审查起诉和庭审期间,辩护律师当然也可以申请检察院或法院收集和调取证据,通知证人出庭作证。但是,律师没有警方的强制取证权,他们要经检察院或者法院许可,并且经被害人,其近亲属、证人同意才能取证。[2]41条而司法机关就不同,庭审期间,除了被告人的配偶、父母、子女之外,证人没有正当理由不出庭作证的,法院可以强制其到庭。而且,证人出庭后拒绝作证的,法院可予以训诫;情节严重的,经院长批准,可处10日以下的拘留。[2]188条在侦查期间,警方取证具有更大的强制性权力。

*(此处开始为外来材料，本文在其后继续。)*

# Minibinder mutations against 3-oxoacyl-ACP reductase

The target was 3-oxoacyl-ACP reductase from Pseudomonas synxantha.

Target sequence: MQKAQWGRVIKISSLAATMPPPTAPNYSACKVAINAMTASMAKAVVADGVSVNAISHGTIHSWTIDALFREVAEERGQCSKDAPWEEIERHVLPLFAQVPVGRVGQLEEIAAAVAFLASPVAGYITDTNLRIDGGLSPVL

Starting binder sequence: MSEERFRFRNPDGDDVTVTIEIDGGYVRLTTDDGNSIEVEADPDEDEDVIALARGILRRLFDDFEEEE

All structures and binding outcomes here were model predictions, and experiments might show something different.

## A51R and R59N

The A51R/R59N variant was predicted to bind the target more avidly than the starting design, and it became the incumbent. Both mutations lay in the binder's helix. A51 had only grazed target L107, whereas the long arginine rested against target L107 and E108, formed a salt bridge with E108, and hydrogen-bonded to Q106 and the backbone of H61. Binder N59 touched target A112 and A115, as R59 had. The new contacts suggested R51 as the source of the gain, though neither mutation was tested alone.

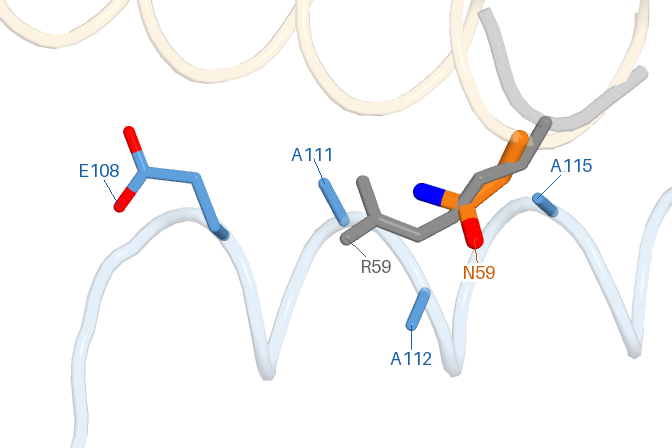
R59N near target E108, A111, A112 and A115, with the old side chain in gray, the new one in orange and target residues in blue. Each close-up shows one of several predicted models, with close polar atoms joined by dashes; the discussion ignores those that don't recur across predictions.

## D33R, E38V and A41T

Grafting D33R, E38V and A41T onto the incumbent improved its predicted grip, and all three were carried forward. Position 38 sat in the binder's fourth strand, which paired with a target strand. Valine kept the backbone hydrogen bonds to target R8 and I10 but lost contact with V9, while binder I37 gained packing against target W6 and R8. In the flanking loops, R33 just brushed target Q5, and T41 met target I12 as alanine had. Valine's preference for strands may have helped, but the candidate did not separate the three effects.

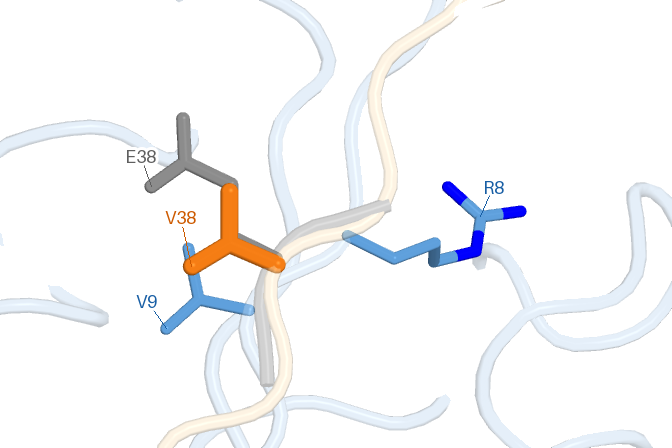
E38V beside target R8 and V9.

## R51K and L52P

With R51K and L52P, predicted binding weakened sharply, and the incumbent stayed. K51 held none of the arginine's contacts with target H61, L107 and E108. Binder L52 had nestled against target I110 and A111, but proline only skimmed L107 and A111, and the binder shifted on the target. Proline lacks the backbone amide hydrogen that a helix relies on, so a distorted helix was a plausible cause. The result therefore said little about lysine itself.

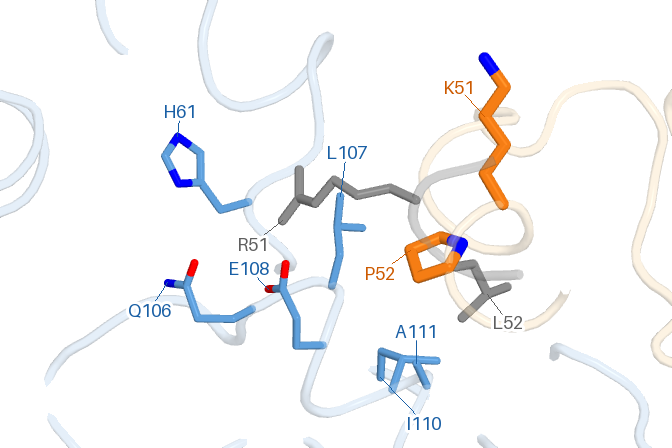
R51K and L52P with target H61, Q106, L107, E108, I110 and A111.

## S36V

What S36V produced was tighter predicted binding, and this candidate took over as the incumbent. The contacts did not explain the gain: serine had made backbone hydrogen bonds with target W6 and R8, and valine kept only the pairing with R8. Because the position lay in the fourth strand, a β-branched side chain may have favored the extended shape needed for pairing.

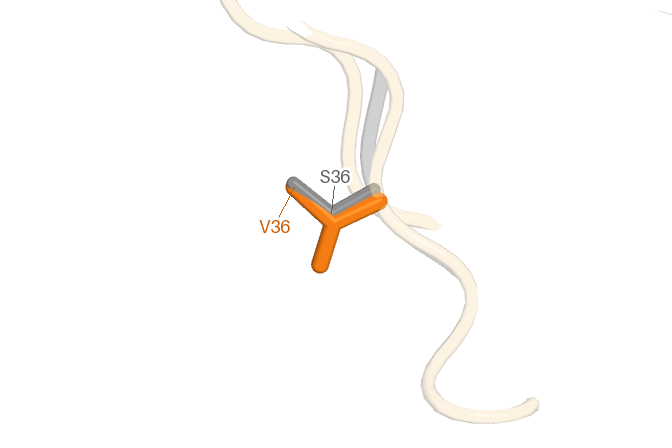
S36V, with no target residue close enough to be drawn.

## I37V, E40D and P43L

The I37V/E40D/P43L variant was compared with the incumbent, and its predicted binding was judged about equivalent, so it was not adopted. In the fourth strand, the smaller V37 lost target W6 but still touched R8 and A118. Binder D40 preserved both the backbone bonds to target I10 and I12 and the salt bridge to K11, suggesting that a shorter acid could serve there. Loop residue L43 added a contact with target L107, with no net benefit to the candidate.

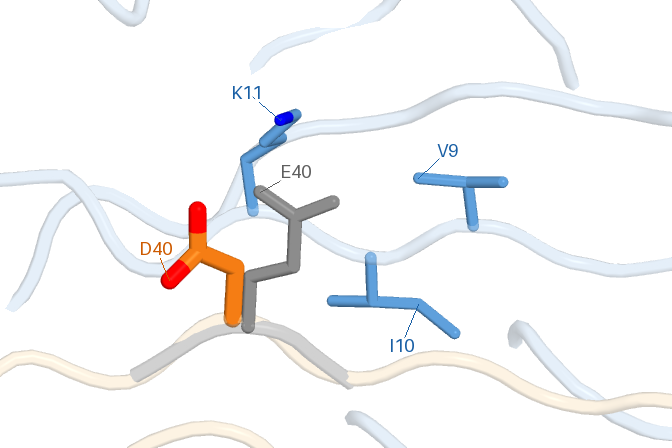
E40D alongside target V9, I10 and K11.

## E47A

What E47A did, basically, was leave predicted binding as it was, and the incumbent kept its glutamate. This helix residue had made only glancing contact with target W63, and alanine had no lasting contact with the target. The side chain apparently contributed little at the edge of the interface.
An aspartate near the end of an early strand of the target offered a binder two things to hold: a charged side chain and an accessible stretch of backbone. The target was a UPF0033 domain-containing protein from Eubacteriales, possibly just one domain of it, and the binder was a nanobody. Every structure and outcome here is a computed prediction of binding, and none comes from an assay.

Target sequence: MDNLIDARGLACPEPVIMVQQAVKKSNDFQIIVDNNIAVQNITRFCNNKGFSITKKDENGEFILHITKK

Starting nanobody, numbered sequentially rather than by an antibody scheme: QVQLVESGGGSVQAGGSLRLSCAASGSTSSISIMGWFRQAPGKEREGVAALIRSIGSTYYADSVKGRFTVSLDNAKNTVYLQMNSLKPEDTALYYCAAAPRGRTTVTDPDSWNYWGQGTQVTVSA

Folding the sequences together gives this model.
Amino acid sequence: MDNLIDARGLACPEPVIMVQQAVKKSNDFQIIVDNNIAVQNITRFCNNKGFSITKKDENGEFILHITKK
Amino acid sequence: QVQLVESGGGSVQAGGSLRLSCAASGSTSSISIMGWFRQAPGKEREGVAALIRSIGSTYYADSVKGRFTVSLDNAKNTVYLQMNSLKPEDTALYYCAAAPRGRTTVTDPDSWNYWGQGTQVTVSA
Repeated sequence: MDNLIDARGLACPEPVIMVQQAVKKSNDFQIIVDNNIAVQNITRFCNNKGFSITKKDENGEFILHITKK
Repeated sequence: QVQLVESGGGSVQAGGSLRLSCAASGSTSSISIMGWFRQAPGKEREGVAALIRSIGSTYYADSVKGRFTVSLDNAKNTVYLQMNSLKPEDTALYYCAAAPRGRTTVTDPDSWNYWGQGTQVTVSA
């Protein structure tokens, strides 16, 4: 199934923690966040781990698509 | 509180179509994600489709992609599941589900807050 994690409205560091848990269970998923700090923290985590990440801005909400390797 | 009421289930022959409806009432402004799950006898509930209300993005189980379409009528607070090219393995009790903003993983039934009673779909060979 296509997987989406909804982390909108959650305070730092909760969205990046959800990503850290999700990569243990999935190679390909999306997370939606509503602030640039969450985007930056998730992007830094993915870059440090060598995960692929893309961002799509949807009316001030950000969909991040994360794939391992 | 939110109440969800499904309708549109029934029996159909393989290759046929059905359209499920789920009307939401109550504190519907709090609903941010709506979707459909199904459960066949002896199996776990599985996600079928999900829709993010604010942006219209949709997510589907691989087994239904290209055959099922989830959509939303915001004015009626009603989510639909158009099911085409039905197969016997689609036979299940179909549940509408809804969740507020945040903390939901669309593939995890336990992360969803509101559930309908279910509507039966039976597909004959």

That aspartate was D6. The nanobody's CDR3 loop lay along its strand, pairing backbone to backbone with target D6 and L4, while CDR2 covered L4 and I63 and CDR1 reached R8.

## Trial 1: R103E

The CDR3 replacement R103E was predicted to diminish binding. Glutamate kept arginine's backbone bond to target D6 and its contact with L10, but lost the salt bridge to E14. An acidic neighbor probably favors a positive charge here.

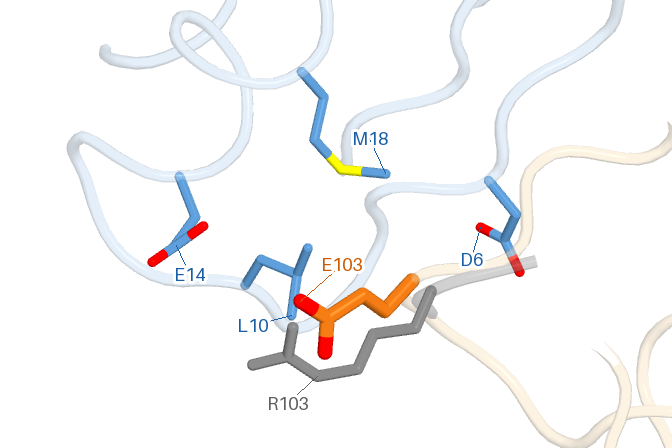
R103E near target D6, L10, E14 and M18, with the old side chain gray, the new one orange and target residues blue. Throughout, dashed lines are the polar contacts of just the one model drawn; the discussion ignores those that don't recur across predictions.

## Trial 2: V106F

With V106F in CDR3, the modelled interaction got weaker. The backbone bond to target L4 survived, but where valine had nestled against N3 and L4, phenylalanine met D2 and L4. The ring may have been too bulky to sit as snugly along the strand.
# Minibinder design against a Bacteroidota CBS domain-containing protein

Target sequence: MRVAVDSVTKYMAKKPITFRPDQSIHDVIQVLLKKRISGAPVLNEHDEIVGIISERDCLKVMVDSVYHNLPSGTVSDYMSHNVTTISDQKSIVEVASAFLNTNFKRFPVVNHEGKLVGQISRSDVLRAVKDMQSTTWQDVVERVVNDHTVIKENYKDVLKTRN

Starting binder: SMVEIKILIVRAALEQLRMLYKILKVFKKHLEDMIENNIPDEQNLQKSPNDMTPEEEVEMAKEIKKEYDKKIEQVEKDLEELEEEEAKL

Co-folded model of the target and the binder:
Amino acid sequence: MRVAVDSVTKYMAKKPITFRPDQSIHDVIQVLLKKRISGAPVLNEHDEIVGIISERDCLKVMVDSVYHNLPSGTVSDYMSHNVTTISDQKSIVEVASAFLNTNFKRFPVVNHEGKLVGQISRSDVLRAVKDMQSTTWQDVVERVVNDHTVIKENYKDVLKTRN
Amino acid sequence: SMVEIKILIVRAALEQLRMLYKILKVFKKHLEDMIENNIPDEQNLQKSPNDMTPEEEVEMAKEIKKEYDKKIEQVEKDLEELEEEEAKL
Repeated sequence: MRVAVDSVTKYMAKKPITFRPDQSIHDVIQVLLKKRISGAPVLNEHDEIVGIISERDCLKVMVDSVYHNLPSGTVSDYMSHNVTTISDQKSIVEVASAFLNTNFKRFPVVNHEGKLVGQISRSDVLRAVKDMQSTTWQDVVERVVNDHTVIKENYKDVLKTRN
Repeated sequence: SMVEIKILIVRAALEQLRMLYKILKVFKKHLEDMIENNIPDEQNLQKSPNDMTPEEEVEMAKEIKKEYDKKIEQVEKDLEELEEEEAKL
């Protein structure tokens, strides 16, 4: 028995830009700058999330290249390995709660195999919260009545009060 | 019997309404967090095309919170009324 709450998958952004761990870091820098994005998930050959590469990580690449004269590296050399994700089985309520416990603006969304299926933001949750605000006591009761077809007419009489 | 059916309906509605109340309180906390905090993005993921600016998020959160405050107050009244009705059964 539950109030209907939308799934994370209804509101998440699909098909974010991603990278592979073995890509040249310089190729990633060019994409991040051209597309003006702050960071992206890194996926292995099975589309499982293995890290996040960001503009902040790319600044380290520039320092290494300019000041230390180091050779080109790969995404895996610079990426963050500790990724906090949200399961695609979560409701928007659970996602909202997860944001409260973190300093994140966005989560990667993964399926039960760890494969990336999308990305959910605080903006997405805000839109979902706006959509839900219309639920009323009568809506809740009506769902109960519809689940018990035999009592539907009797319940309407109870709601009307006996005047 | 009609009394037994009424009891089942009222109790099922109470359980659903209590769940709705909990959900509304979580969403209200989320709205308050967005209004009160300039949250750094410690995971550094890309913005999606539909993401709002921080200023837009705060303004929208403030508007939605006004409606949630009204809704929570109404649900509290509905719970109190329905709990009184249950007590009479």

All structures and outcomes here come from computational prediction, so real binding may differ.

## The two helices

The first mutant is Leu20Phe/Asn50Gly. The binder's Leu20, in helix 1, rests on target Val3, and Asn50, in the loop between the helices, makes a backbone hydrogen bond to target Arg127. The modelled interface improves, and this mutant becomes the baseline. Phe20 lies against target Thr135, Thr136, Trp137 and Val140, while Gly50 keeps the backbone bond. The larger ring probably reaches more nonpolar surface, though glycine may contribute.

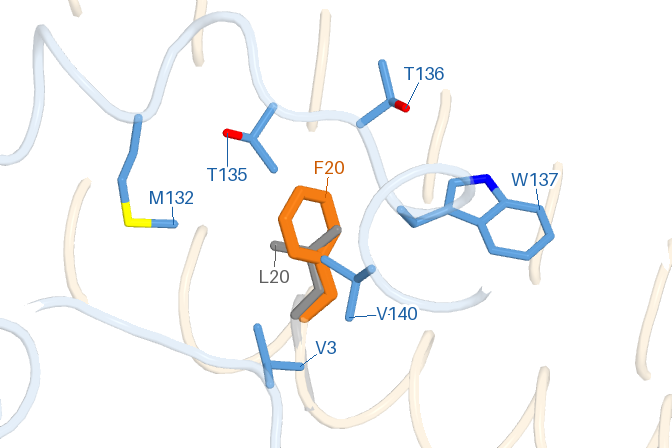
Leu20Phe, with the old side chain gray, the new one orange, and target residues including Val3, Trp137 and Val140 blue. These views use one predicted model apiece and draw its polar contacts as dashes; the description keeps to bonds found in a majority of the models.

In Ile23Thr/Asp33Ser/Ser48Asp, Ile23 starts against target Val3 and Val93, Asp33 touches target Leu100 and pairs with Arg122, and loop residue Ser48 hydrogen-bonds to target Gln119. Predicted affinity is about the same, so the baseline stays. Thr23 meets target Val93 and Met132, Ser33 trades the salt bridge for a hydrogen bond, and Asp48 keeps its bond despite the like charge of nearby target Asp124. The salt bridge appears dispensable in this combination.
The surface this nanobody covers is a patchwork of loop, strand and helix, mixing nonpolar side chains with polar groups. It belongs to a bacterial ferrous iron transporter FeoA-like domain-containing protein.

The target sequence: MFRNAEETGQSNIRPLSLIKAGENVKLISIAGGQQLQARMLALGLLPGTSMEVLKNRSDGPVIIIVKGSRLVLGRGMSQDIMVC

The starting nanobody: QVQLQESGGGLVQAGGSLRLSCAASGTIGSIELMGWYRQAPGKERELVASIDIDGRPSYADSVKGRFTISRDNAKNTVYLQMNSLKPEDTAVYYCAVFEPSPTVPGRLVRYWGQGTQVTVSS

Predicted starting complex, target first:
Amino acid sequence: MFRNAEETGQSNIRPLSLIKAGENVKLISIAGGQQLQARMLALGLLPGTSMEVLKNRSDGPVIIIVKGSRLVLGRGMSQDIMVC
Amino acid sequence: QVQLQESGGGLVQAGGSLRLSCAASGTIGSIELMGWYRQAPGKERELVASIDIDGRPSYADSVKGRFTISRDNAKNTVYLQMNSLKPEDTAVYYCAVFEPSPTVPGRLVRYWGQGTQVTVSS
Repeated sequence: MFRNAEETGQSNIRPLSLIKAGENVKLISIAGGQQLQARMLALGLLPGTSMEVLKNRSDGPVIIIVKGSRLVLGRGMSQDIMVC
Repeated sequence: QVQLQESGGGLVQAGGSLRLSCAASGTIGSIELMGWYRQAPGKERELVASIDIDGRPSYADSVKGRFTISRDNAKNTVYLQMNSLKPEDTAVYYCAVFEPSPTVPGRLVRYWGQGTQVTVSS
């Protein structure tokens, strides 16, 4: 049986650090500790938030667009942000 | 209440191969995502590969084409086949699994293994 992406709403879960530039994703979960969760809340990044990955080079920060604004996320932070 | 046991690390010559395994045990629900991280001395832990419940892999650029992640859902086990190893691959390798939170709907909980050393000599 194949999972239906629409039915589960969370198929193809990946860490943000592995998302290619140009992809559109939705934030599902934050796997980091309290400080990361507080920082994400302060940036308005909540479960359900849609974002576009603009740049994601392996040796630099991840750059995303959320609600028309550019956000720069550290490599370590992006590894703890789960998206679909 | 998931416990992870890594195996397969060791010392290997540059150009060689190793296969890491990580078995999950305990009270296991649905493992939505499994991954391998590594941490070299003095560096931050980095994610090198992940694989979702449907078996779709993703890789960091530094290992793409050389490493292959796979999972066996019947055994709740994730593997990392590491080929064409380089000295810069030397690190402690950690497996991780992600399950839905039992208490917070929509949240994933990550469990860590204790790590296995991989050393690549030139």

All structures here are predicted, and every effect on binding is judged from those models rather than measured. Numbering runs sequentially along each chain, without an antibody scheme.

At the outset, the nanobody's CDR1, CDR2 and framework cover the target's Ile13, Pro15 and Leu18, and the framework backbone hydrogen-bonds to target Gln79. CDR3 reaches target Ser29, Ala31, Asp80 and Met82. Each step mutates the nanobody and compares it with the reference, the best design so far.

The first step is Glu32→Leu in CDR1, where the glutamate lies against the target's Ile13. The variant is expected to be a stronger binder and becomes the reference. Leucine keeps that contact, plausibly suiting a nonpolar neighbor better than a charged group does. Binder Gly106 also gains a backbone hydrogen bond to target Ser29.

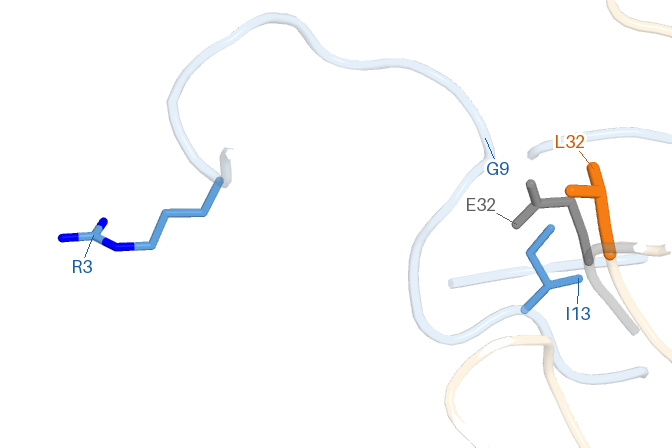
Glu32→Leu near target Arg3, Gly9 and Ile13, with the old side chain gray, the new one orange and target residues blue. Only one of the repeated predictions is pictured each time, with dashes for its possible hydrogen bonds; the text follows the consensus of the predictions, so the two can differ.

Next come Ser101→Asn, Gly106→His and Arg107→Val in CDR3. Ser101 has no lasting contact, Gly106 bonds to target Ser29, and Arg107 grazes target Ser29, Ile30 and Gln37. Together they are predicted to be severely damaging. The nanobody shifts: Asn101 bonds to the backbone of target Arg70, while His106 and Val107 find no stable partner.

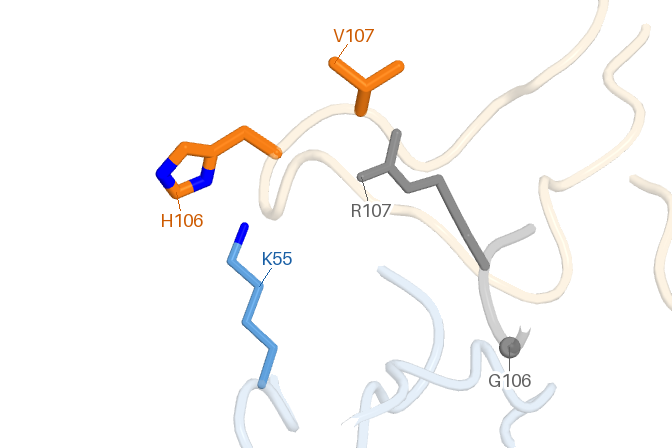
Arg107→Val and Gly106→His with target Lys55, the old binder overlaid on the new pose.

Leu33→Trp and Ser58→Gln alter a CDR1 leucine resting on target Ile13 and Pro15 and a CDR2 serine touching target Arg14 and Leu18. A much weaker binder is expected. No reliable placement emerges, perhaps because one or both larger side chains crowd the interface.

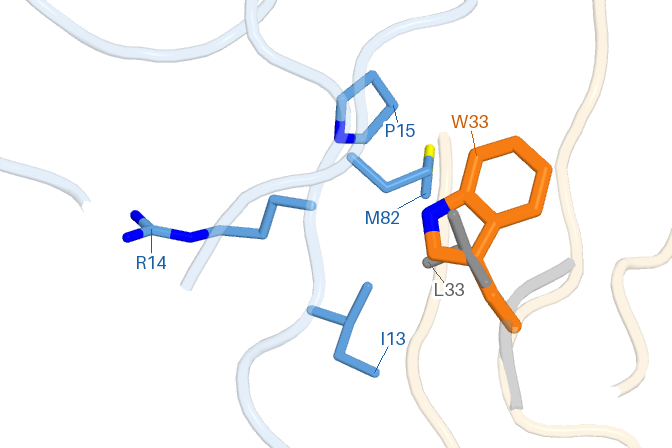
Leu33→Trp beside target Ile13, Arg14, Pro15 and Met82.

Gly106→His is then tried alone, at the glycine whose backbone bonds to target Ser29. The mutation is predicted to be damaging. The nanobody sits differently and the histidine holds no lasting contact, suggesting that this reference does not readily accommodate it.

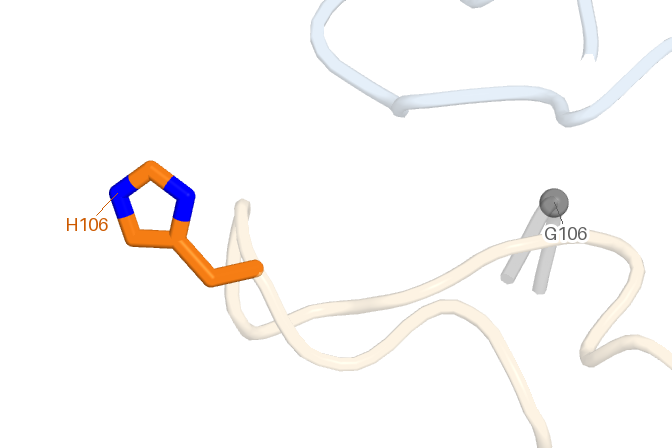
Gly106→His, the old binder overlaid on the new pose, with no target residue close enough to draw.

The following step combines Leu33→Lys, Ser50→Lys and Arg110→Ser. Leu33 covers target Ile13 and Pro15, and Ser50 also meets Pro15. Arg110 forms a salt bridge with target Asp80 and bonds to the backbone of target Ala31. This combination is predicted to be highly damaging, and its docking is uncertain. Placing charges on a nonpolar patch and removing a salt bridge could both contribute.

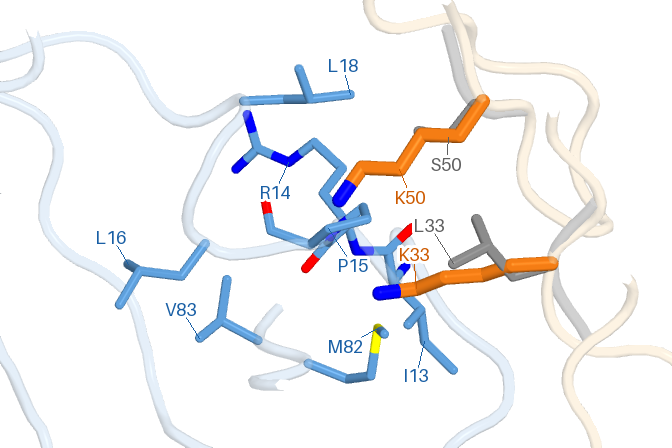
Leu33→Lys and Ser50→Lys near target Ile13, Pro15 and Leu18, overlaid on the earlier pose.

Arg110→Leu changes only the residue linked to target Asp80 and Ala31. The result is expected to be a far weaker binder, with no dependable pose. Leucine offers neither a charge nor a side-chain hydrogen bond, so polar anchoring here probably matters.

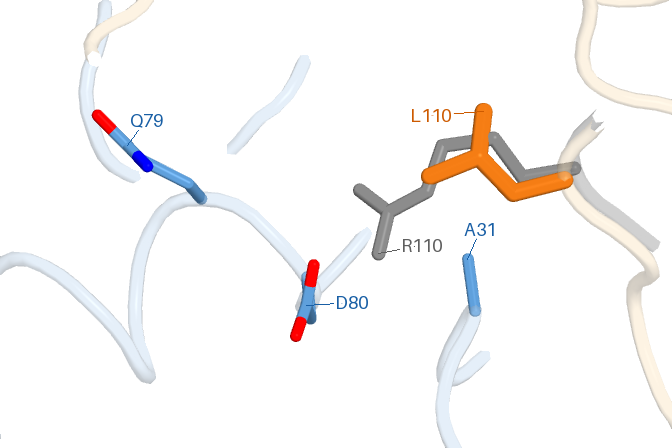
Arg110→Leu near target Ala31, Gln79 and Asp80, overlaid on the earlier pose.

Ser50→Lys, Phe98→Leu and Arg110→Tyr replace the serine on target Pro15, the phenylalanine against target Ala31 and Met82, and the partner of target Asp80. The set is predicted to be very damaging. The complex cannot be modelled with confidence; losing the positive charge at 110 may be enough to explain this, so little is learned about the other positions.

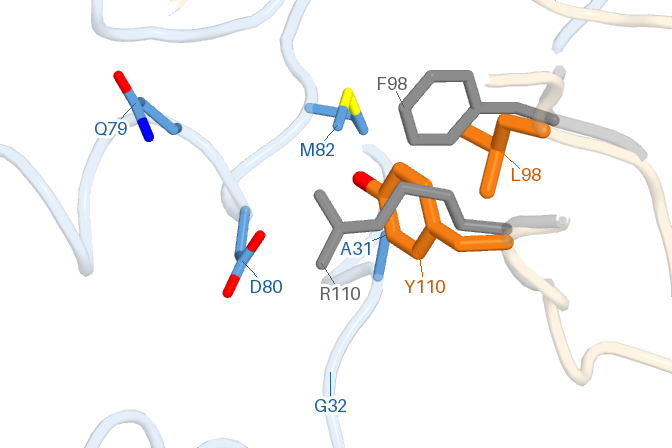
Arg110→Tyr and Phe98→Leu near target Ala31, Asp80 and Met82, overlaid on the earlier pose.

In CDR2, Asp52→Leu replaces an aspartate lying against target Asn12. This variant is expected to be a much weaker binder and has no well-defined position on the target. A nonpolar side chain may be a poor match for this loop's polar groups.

除了搜查、扣压、讯问等强制侦查措施,警方询问证人,也具有一定的强制性。因为证人除了有义务配合警方调查,警方还要告知他,有意作伪证或者隐匿罪证所要负的法律责任。证人不能不考虑这一法律后果,这在心理上对其具有很强的内在强制性。证人面对律师取证,也会有这方面的考虑。但在要取得他们同意的情况下,他们就可能以种种借口不同意作证来规避伪证的风险。这就削弱了律师的取证能力。尤其在向控方证人、被害人及近亲属取证时,须经他们和检察院或法院双重许可[2]41条2款的情况下,在防止被害人受第二次被侵害的同时,就对律师取证做了更大的限制。可见,虽然在法律面前人人平等,但立法本身就有对各方利益的权衡。律师的调查取证权,仍然具有很大的主客观限制性。而警方的侦查取证,虽然仍有取证难问题,但相应的限制则要少一些。其根源,就在公权力占有了公共资源。这使人们不断地呼吁要限制侦查权。
九、权利制衡权力中的监督和保护
辩护取证是私权利与公权力之间的对抗,律师代表了一种公权利与公权力之间的冲突,是公权利对公权力的一种制约。这就间接地体现了对公共权力的制衡,体现了监督与被监督的公法关系。因而,律师的辩护取证对警方侦查人员是一种有效的制约;从促使其不犯和少犯错误说,也是一种有效的保护。以下,就来总结一下辩护取证和侦查取证的特点。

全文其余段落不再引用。